## Action item
The full set of entries below, restated word for word and stripped of images, is the expected result.

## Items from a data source
+ + + + + + +

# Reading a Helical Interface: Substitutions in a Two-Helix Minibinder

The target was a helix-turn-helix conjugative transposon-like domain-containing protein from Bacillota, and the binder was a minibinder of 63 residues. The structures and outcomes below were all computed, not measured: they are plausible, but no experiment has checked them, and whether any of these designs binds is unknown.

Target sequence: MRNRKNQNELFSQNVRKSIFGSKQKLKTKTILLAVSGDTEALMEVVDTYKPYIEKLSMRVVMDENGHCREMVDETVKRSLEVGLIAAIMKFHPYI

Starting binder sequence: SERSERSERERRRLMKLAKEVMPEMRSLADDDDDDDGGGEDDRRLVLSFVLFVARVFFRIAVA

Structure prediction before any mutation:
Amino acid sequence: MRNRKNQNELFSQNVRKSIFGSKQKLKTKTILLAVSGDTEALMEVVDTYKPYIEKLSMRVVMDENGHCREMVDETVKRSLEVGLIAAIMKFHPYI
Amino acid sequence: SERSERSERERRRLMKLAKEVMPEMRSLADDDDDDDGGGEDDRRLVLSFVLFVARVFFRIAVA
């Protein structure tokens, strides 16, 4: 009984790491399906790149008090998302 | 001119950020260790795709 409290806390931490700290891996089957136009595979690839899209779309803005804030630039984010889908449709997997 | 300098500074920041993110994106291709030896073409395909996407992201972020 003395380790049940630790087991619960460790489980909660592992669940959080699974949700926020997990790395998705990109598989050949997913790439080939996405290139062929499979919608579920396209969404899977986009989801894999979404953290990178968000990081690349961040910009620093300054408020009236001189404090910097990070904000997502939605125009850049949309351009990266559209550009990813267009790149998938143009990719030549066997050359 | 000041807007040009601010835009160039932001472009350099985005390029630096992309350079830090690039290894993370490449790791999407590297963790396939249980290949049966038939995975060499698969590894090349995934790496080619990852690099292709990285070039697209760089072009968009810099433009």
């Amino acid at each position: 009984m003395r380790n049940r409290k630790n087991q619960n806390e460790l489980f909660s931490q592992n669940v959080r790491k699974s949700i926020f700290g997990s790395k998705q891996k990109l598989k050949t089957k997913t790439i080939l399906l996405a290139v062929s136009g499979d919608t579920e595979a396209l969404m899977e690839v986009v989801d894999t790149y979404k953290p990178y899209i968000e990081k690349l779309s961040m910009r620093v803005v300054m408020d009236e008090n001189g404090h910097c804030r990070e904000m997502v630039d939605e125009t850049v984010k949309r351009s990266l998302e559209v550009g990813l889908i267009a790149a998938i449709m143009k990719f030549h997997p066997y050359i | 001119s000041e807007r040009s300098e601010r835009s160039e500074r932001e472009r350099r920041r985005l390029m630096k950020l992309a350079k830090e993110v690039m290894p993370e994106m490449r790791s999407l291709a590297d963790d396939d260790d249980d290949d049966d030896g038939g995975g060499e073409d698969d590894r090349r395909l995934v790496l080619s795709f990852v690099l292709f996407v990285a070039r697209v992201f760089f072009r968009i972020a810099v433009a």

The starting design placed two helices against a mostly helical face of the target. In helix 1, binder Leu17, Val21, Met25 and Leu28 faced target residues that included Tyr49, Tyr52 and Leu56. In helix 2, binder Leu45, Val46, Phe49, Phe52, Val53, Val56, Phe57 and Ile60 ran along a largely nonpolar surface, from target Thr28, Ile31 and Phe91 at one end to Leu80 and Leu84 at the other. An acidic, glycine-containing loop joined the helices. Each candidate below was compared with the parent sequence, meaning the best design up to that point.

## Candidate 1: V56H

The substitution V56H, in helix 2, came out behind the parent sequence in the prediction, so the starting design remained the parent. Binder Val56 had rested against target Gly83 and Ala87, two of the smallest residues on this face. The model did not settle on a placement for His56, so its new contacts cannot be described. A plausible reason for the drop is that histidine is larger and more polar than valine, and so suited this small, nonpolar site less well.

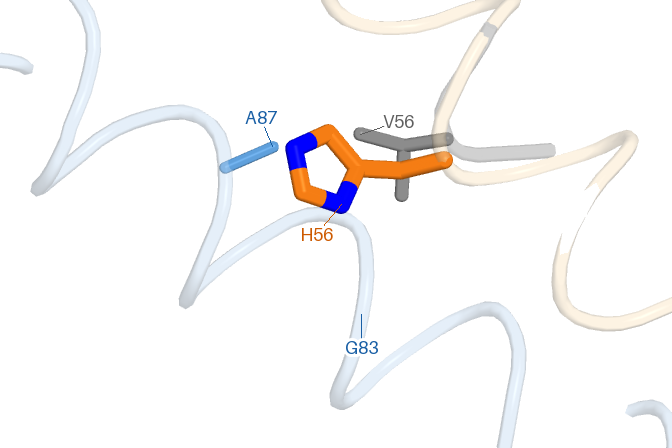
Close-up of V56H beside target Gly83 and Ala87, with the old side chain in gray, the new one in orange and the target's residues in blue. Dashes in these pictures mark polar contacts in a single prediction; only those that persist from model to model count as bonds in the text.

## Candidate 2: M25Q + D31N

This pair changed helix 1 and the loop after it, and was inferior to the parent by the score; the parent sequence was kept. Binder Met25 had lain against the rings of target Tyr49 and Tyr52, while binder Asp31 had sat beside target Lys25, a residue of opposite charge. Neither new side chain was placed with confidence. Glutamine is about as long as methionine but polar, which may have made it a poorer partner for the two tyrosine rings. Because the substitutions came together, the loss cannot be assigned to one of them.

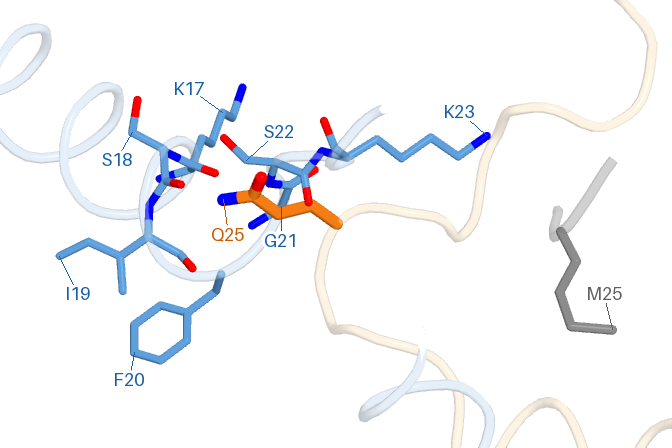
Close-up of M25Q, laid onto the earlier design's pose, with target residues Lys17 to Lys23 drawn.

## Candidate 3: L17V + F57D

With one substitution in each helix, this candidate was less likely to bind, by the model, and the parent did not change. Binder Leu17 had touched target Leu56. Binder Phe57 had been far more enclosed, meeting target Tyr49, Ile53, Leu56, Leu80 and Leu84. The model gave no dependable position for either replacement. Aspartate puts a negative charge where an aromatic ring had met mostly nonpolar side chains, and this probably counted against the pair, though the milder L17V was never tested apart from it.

+ + + + + + +

## Task result
# Reading a Helical Interface: Substitutions in a Two-Helix Minibinder

The target was a helix-turn-helix conjugative transposon-like domain-containing protein from Bacillota, and the binder was a minibinder of 63 residues. The structures and outcomes below were all computed, not measured: they are plausible, but no experiment has checked them, and whether any of these designs binds is unknown.

Target sequence: MRNRKNQNELFSQNVRKSIFGSKQKLKTKTILLAVSGDTEALMEVVDTYKPYIEKLSMRVVMDENGHCREMVDETVKRSLEVGLIAAIMKFHPYI

Starting binder sequence: SERSERSERERRRLMKLAKEVMPEMRSLADDDDDDDGGGEDDRRLVLSFVLFVARVFFRIAVA

Structure prediction before any mutation:
Amino acid sequence: MRNRKNQNELFSQNVRKSIFGSKQKLKTKTILLAVSGDTEALMEVVDTYKPYIEKLSMRVVMDENGHCREMVDETVKRSLEVGLIAAIMKFHPYI
Amino acid sequence: SERSERSERERRRLMKLAKEVMPEMRSLADDDDDDDGGGEDDRRLVLSFVLFVARVFFRIAVA
């Protein structure tokens, strides 16, 4: 009984790491399906790149008090998302 | 001119950020260790795709 409290806390931490700290891996089957136009595979690839899209779309803005804030630039984010889908449709997997 | 300098500074920041993110994106291709030896073409395909996407992201972020 003395380790049940630790087991619960460790489980909660592992669940959080699974949700926020997990790395998705990109598989050949997913790439080939996405290139062929499979919608579920396209969404899977986009989801894999979404953290990178968000990081690349961040910009620093300054408020009236001189404090910097990070904000997502939605125009850049949309351009990266559209550009990813267009790149998938143009990719030549066997050359 | 000041807007040009601010835009160039932001472009350099985005390029630096992309350079830090690039290894993370490449790791999407590297963790396939249980290949049966038939995975060499698969590894090349995934790496080619990852690099292709990285070039697209760089072009968009810099433009």
């Amino acid at each position: 009984m003395r380790n049940r409290k630790n087991q619960n806390e460790l489980f909660s931490q592992n669940v959080r790491k699974s949700i926020f700290g997990s790395k998705q891996k990109l598989k050949t089957k997913t790439i080939l399906l996405a290139v062929s136009g499979d919608t579920e595979a396209l969404m899977e690839v986009v989801d894999t790149y979404k953290p990178y899209i968000e990081k690349l779309s961040m910009r620093v803005v300054m408020d009236e008090n001189g404090h910097c804030r990070e904000m997502v630039d939605e125009t850049v984010k949309r351009s990266l998302e559209v550009g990813l889908i267009a790149a998938i449709m143009k990719f030549h997997p066997y050359i | 001119s000041e807007r040009s300098e601010r835009s160039e500074r932001e472009r350099r920041r985005l390029m630096k950020l992309a350079k830090e993110v690039m290894p993370e994106m490449r790791s999407l291709a590297d963790d396939d260790d249980d290949d049966d030896g038939g995975g060499e073409d698969d590894r090349r395909l995934v790496l080619s795709f990852v690099l292709f996407v990285a070039r697209v992201f760089f072009r968009i972020a810099v433009a």

The starting design placed two helices against a mostly helical face of the target. In helix 1, binder Leu17, Val21, Met25 and Leu28 faced target residues that included Tyr49, Tyr52 and Leu56. In helix 2, binder Leu45, Val46, Phe49, Phe52, Val53, Val56, Phe57 and Ile60 ran along a largely nonpolar surface, from target Thr28, Ile31 and Phe91 at one end to Leu80 and Leu84 at the other. An acidic, glycine-containing loop joined the helices. Each candidate below was compared with the parent sequence, meaning the best design up to that point.

## Candidate 1: V56H

The substitution V56H, in helix 2, came out behind the parent sequence in the prediction, so the starting design remained the parent. Binder Val56 had rested against target Gly83 and Ala87, two of the smallest residues on this face. The model did not settle on a placement for His56, so its new contacts cannot be described. A plausible reason for the drop is that histidine is larger and more polar than valine, and so suited this small, nonpolar site less well.

Close-up of V56H beside target Gly83 and Ala87, with the old side chain in gray, the new one in orange and the target's residues in blue. Dashes in these pictures mark polar contacts in a single prediction; only those that persist from model to model count as bonds in the text.

## Candidate 2: M25Q + D31N

This pair changed helix 1 and the loop after it, and was inferior to the parent by the score; the parent sequence was kept. Binder Met25 had lain against the rings of target Tyr49 and Tyr52, while binder Asp31 had sat beside target Lys25, a residue of opposite charge. Neither new side chain was placed with confidence. Glutamine is about as long as methionine but polar, which may have made it a poorer partner for the two tyrosine rings. Because the substitutions came together, the loss cannot be assigned to one of them.

Close-up of M25Q, laid onto the earlier design's pose, with target residues Lys17 to Lys23 drawn.

## Candidate 3: L17V + F57D

With one substitution in each helix, this candidate was less likely to bind, by the model, and the parent did not change. Binder Leu17 had touched target Leu56. Binder Phe57 had been far more enclosed, meeting target Tyr49, Ile53, Leu56, Leu80 and Leu84. The model gave no dependable position for either replacement. Aspartate puts a negative charge where an aromatic ring had met mostly nonpolar side chains, and this probably counted against the pair, though the milder L17V was never tested apart from it.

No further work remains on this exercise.